Developing standards means deciding “what’s where” on the blockchain, according to Christopher G. McDaniel, president of The Institutes RiskBlock Alliance, based in Malvern, Pennsylvania.

In November 2018, RiskBlock announced it would co-chair ACORD’s new Blockchain Standards Project Group, “which will bring together early blockchain adopters and leaders in insurance blockchain to develop standards for the application of blockchain capabilities by the insurance industry,” according to a statement at the time.

The group’s roughly 100 participants have met several times and have mostly been involved with “level setting,” according to Mr. McDaniel. “To ultimately get where we want to go, we’re going to have to create subgroups,” he said.

“Standards are extremely important,” said Ryan Rugg, global head of insurance at R3CEV in New York, which is developing the CORDA technology platform that has been selected by both RiskBlock and B3i in Zurich, another industry consortium focused on the development of distributed ledger technology.
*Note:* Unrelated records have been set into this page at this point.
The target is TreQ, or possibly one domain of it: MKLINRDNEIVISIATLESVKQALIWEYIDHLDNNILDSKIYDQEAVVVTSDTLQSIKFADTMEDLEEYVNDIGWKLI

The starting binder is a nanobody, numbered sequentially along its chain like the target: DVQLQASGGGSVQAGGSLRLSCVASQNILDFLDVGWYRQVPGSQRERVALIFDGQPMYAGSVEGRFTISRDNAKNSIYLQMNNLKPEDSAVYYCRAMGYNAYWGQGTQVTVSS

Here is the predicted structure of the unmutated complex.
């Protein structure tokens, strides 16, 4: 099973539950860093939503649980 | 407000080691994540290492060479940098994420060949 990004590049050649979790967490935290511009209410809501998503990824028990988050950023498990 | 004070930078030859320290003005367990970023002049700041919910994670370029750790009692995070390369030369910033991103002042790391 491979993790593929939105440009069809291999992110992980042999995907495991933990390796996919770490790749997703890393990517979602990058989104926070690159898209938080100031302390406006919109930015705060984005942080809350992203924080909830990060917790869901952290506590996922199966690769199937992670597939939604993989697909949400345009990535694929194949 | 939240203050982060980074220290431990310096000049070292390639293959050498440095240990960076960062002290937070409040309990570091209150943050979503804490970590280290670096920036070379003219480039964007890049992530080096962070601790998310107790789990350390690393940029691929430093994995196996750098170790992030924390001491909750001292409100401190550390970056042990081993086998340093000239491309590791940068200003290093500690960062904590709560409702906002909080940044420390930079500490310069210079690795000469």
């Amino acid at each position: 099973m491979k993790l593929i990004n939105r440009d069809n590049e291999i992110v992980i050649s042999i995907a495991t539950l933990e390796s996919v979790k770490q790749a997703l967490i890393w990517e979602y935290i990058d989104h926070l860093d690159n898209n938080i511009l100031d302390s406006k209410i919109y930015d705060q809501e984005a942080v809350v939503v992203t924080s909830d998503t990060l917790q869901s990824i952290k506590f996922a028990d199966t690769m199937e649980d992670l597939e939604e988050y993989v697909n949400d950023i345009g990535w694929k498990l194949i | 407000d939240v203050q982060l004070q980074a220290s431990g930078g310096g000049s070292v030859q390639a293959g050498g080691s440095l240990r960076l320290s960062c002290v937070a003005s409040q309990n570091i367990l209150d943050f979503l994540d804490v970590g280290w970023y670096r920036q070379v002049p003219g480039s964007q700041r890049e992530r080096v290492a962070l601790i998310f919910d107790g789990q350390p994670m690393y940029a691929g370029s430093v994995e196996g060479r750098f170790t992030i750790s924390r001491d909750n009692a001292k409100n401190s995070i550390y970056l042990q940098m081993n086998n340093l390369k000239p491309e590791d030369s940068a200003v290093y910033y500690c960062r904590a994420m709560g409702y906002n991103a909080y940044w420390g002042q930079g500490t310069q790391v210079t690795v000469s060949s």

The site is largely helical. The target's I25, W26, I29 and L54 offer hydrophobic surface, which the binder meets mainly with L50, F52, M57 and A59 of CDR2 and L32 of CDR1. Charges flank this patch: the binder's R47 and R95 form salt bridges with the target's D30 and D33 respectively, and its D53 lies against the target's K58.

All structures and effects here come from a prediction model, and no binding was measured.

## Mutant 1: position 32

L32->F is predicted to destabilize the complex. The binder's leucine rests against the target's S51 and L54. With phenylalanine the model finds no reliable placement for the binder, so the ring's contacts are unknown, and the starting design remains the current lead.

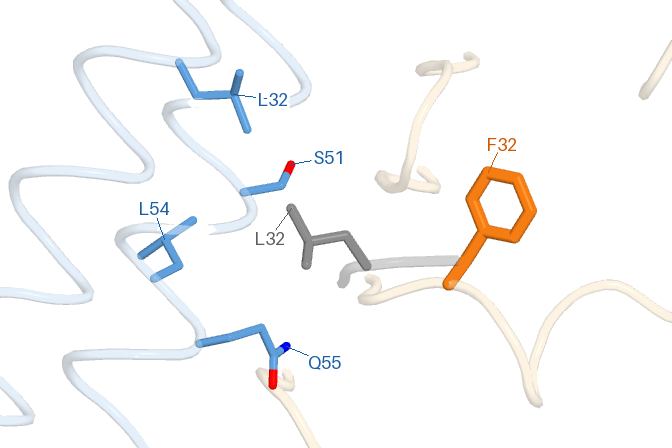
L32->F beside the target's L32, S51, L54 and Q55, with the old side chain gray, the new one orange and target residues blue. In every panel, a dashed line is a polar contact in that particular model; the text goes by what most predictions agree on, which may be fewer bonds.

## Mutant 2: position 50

“A policy can’t be recorded in CORDA until all parties agree on the terms, so you need a set of standards to strengthen this process,” Ms. Rugg said. Such standards include “how the policies are written, how the transactions are going to be conducted.”
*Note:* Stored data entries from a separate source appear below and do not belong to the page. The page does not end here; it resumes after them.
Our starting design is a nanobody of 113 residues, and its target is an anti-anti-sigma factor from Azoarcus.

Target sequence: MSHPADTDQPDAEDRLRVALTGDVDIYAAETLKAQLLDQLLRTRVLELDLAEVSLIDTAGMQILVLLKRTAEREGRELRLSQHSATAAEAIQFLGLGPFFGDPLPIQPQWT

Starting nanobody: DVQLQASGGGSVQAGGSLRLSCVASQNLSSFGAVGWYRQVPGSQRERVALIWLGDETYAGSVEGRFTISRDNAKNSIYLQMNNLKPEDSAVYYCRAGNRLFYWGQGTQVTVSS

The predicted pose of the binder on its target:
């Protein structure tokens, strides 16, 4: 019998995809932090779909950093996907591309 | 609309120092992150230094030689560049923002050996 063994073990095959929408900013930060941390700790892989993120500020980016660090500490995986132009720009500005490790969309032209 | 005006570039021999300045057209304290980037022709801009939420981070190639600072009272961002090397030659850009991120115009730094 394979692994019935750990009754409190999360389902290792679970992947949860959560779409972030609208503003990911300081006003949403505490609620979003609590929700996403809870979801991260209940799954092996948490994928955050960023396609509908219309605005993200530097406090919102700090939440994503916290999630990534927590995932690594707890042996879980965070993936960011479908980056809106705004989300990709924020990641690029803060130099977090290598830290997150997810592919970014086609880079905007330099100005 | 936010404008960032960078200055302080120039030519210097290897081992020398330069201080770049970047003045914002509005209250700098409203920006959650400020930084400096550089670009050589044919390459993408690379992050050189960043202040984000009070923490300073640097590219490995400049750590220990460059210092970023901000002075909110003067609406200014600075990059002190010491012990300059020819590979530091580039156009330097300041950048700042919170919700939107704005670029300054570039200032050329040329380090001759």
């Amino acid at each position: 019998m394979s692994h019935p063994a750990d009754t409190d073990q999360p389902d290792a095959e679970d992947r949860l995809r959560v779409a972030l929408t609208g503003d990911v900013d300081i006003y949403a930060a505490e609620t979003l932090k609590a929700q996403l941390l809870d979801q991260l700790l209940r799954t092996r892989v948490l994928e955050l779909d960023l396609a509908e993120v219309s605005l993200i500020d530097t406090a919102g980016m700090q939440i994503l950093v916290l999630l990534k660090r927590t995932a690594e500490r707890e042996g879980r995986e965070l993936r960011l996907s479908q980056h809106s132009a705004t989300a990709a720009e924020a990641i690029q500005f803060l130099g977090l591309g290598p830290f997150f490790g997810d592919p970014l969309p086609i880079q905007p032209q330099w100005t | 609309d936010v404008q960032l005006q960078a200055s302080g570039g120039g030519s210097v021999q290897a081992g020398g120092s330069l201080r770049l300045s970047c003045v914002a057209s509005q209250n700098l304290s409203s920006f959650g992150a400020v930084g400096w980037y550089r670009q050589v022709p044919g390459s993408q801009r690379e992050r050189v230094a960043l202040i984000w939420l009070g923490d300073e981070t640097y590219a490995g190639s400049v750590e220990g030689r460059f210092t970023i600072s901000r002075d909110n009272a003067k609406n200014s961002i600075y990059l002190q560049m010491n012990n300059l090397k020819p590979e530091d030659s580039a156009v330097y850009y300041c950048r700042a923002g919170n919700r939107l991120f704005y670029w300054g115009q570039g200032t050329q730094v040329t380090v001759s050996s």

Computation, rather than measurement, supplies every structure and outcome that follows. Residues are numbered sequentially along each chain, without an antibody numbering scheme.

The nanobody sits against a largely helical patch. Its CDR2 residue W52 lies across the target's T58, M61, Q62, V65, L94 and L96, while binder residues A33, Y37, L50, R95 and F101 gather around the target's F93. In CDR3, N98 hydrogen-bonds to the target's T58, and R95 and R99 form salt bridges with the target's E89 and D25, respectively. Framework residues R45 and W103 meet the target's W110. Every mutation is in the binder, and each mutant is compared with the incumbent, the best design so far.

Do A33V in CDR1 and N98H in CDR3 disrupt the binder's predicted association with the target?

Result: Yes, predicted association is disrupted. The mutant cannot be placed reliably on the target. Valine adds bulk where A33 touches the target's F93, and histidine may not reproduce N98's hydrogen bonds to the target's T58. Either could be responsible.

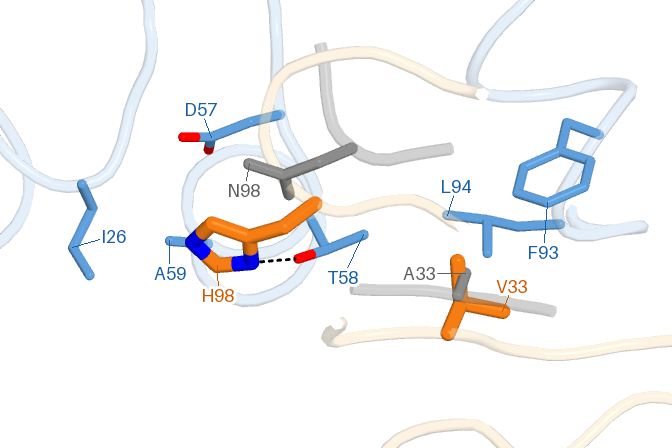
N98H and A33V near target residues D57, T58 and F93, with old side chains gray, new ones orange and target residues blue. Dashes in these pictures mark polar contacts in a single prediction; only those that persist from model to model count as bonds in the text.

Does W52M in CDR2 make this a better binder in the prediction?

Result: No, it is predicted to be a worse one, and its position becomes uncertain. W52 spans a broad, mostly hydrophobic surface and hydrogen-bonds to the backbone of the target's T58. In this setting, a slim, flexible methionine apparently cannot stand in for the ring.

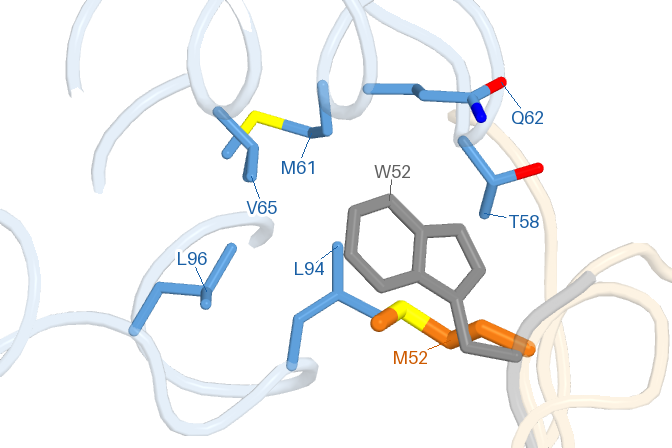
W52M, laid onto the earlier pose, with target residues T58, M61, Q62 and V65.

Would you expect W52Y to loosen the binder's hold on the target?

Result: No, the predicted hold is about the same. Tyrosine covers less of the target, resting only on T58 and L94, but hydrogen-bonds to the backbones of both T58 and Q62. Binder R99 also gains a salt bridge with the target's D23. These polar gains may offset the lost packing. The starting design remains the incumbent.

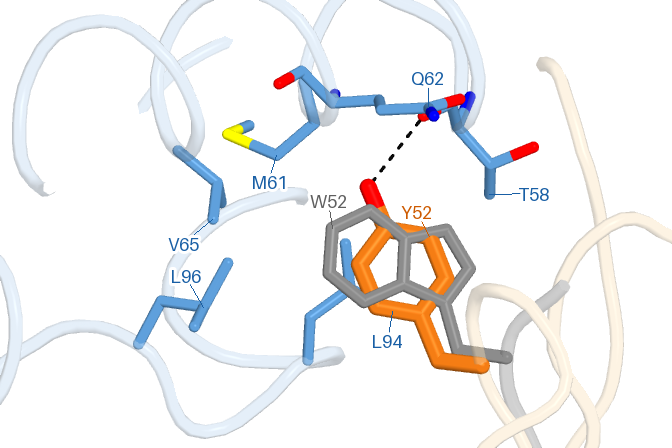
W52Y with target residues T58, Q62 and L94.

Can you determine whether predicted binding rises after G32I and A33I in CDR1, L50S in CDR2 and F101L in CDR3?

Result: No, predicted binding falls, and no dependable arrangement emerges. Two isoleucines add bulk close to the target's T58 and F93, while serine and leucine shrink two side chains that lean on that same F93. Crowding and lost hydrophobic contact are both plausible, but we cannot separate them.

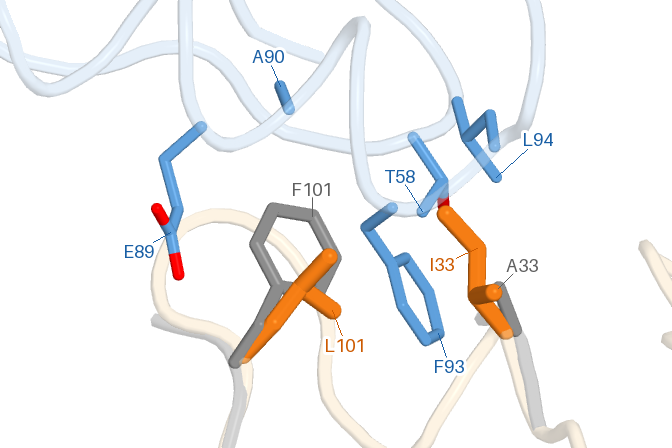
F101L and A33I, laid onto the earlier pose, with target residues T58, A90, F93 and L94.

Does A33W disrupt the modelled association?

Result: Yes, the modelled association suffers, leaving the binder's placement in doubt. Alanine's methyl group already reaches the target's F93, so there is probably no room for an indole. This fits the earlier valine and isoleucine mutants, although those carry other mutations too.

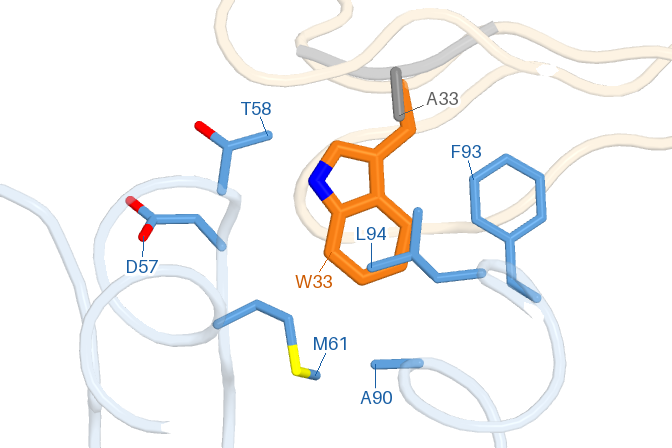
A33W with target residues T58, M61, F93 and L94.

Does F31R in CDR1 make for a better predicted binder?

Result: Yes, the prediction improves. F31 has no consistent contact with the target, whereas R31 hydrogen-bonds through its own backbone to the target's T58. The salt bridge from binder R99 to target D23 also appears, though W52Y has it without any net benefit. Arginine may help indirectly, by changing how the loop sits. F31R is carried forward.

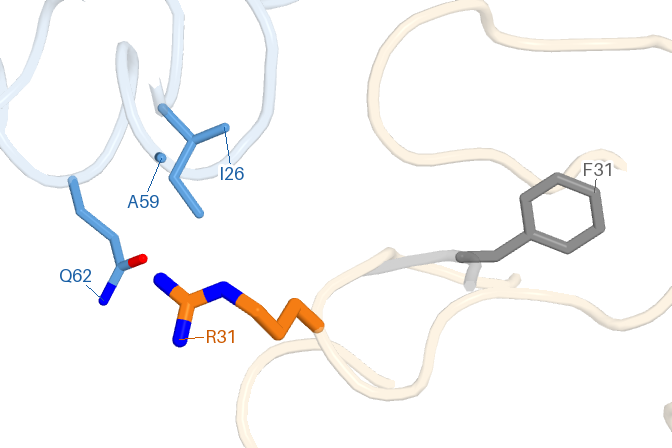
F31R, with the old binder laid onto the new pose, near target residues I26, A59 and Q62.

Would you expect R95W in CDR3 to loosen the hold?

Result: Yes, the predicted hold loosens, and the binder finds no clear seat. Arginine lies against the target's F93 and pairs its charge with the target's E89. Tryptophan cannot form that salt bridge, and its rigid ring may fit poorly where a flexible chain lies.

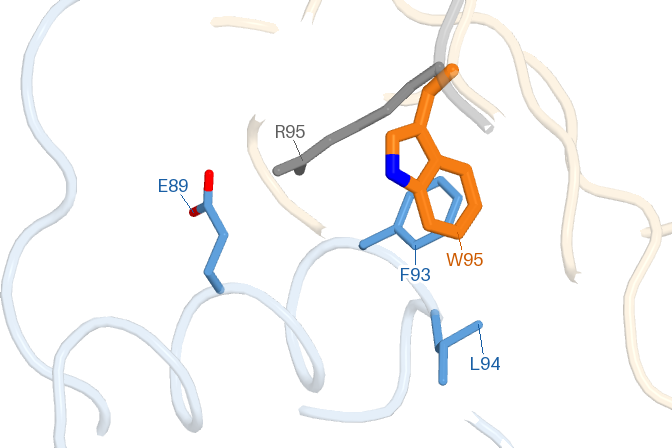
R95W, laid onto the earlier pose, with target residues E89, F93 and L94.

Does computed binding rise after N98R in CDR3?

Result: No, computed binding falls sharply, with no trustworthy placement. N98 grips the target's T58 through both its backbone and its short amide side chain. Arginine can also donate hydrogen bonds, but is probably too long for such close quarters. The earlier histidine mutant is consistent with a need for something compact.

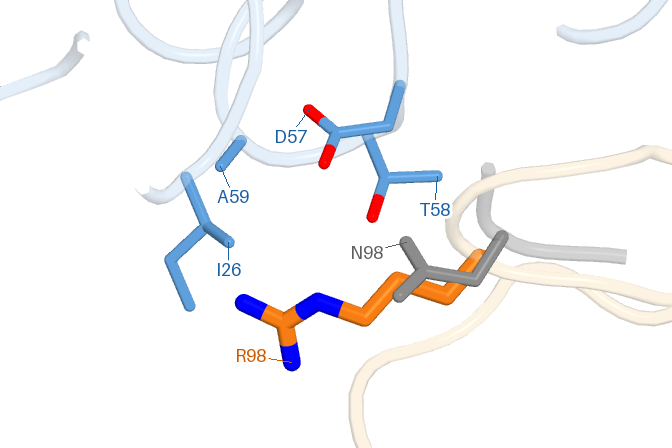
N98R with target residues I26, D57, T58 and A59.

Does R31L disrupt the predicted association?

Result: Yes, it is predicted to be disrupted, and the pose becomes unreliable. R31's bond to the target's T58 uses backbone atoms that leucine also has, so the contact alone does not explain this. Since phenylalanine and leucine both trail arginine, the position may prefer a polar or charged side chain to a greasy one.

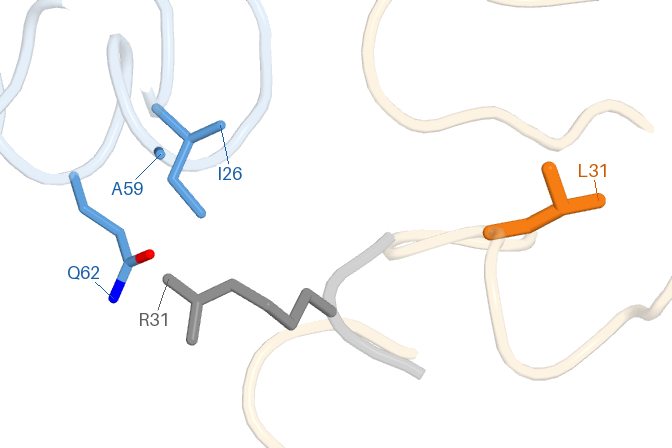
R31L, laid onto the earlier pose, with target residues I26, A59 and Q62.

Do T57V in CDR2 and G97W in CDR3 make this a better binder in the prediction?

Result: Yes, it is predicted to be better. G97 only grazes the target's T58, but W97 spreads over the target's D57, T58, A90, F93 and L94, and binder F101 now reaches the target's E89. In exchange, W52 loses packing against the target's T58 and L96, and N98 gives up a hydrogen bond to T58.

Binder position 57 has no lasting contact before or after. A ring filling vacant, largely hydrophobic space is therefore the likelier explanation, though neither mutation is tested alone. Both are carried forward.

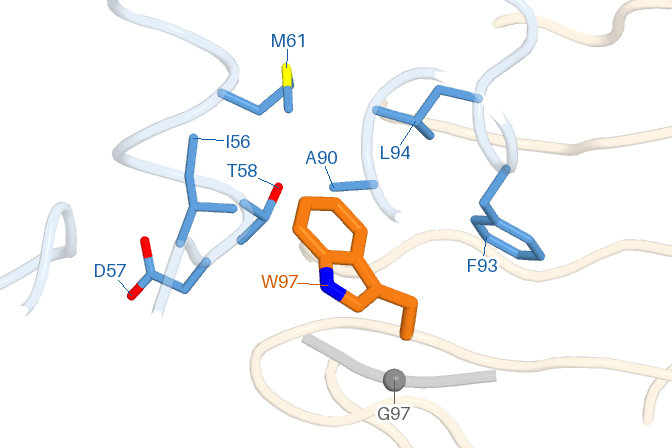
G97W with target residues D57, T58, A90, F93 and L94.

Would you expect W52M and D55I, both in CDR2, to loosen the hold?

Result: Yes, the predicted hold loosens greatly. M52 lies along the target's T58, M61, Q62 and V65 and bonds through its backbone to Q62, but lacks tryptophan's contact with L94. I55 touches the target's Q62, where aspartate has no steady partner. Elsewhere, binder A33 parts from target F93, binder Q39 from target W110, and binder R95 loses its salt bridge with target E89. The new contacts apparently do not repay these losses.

One key goal for ACORD is to ensure that such standards are agnostic, “extensible to any technology platform,” said Malou August, vice president for standards and membership for ACORD in Pearl River.

Standards should help enable the movement of data across technologies and platforms, Mr. Jacob said.

Initially, the standards group will be looking at file structures for writing data and policy information onto the blockchain, Mr. McDaniel said. “Can we have a standardized structure everyone can agree on?” he said.

In 2019, the group will begin with policy information, claims information, and reinsurance information if time permits,” Mr. McDaniel said. “Next year, we want to start looking at interface standards,” to standardize the way the blockchain connects to back office systems.

There is a standards development process that engages the insurance industry through ACORD’s membership and involves a technical assessment, a business assessment and a regulatory assessment, Ms. August said.

ACORD standards are used widely in the insurance industry, according to Ms. Rugg. “The majority of insurers use ACORD standards,” she said.

R3 has been working with ACORD since 2017 to implement some basic standards into CORDA, “but for the most part standards are being developed by end users and built into the applications,” Ms. Rugg said.

“I think (standards) will help speed up implementation as well as deployment,” Ms. Rugg said.

One core issue will be to detail which information is actually recorded onto the shared ledger, sources said.

“The only thing that needs to be on the blockchain is data that needs to be shared,” Mr. McDaniel said. The remainder can be brought in from the back office, he added.